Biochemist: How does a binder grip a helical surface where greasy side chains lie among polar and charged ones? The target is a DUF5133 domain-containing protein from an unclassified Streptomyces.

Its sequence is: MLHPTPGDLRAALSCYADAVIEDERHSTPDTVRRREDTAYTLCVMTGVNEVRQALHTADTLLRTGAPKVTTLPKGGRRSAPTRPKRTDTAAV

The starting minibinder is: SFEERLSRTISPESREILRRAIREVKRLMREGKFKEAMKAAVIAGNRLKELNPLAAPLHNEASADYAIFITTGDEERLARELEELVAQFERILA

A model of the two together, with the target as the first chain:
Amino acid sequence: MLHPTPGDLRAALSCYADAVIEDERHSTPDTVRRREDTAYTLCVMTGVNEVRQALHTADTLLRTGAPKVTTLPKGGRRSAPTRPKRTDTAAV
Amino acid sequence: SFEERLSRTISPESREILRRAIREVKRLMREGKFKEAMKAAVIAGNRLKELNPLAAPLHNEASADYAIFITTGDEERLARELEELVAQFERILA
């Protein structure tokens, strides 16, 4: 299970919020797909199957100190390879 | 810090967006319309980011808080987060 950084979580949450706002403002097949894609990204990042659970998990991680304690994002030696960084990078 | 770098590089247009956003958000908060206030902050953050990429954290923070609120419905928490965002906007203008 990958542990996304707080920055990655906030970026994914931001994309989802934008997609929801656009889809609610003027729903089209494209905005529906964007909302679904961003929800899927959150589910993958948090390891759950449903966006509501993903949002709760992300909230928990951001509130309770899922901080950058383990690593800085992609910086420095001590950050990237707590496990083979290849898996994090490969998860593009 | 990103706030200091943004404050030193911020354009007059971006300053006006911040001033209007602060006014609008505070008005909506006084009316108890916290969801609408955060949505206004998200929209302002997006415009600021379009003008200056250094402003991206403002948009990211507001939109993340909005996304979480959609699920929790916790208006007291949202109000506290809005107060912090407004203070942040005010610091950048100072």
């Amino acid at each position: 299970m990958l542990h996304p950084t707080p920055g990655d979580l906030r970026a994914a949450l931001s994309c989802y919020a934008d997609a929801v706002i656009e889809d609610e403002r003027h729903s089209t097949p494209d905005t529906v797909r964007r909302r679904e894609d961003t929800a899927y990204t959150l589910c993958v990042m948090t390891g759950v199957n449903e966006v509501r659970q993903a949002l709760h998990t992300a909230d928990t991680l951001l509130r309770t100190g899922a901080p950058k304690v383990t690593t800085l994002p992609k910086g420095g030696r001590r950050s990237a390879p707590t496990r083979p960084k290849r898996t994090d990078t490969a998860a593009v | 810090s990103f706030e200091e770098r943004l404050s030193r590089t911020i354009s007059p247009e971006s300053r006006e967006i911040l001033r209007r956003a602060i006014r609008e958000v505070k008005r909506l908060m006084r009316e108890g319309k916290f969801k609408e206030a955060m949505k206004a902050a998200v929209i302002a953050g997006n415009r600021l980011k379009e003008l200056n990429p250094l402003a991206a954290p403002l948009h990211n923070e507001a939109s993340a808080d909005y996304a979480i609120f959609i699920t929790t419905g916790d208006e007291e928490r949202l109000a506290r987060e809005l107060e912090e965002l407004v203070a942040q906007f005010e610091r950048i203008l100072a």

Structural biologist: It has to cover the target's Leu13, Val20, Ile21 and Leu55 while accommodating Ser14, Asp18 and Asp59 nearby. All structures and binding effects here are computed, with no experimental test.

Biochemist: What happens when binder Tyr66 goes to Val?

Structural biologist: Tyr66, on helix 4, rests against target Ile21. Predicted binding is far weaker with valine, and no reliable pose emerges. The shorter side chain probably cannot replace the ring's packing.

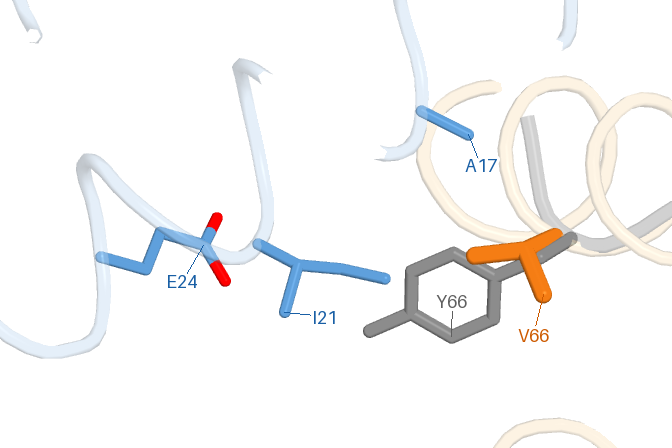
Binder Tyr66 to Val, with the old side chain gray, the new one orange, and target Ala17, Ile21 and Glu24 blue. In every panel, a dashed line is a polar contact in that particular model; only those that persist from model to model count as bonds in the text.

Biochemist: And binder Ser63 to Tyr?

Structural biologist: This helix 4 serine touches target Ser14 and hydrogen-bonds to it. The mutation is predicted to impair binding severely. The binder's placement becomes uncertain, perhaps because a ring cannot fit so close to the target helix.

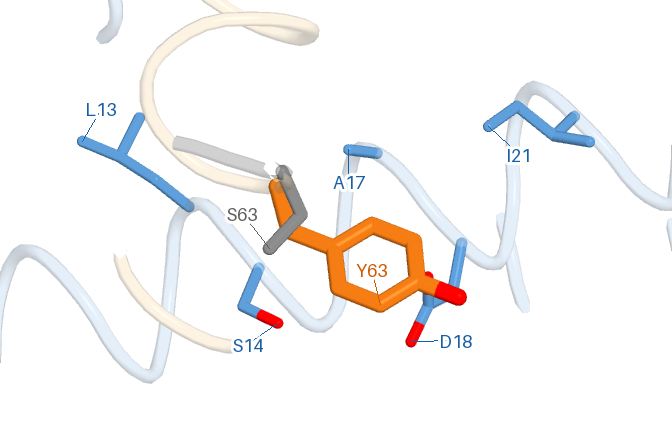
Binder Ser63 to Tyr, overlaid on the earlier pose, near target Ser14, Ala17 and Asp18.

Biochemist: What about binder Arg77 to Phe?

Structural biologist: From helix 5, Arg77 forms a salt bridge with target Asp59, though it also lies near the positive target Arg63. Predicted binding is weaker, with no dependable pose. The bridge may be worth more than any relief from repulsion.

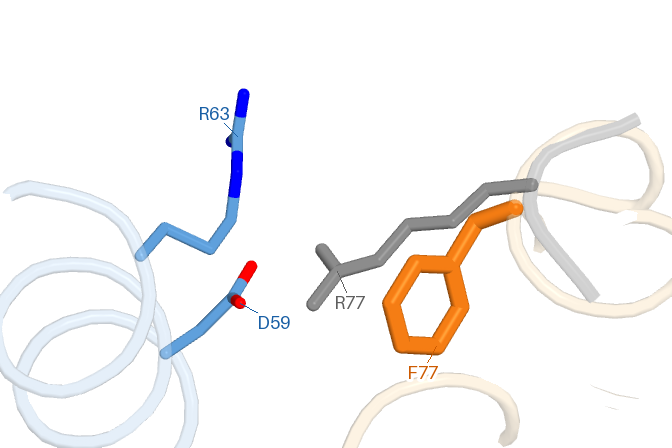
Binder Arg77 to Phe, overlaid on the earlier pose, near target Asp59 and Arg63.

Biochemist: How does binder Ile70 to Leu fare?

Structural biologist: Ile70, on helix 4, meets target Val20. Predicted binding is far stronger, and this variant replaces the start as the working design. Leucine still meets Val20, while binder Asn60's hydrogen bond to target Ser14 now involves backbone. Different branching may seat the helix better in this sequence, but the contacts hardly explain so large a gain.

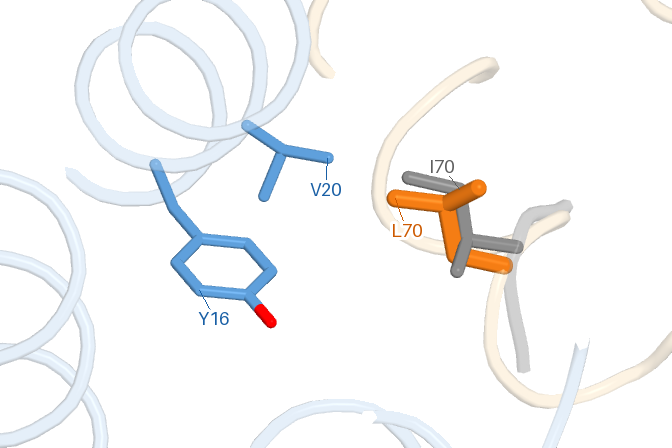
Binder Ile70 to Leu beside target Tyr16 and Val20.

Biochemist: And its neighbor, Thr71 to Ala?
*****
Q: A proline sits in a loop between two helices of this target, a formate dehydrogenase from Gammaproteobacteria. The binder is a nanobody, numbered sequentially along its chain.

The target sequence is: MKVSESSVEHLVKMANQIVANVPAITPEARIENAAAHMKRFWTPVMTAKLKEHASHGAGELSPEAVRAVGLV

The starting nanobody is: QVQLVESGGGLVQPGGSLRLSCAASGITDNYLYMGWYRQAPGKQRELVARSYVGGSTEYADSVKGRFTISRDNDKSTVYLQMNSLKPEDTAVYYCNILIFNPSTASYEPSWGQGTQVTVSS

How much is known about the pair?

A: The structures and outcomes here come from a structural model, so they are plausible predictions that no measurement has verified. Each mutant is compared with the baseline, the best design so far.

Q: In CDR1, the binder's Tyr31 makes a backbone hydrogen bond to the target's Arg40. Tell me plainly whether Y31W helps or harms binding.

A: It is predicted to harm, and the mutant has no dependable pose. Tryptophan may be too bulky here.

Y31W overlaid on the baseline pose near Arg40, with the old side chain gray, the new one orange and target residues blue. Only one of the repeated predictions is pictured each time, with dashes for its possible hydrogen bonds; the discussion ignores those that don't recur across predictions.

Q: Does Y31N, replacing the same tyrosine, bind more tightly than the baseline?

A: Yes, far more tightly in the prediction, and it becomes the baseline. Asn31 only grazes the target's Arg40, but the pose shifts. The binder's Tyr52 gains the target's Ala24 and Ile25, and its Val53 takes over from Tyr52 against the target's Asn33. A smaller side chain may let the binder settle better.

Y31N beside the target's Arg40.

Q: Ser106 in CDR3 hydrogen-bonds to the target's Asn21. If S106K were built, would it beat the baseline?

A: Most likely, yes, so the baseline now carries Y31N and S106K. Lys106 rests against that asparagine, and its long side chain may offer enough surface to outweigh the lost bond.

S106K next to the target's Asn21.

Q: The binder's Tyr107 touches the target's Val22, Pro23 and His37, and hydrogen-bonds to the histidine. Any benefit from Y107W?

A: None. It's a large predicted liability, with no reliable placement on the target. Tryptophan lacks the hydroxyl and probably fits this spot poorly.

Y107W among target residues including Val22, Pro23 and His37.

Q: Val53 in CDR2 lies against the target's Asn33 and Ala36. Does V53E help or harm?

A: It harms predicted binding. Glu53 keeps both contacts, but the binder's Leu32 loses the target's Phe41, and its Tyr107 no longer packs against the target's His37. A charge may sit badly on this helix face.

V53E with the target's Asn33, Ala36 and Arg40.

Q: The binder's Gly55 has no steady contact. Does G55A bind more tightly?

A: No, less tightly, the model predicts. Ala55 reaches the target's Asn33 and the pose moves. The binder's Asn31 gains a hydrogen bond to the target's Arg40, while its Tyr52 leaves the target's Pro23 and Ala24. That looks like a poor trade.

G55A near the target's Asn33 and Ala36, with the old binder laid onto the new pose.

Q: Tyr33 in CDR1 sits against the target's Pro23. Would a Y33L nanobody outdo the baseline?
*****
Word for word, restate the lines of the listing above starting at the line with "A: The structures" and ending at the line with "Q: In CDR1, the", and nothing outside them.

A: The structures and outcomes here come from a structural model, so they are plausible predictions that no measurement has verified. Each mutant is compared with the baseline, the best design so far.

Q: In CDR1, the binder's Tyr31 makes a backbone hydrogen bond to the target's Arg40. Tell me plainly whether Y31W helps or harms binding.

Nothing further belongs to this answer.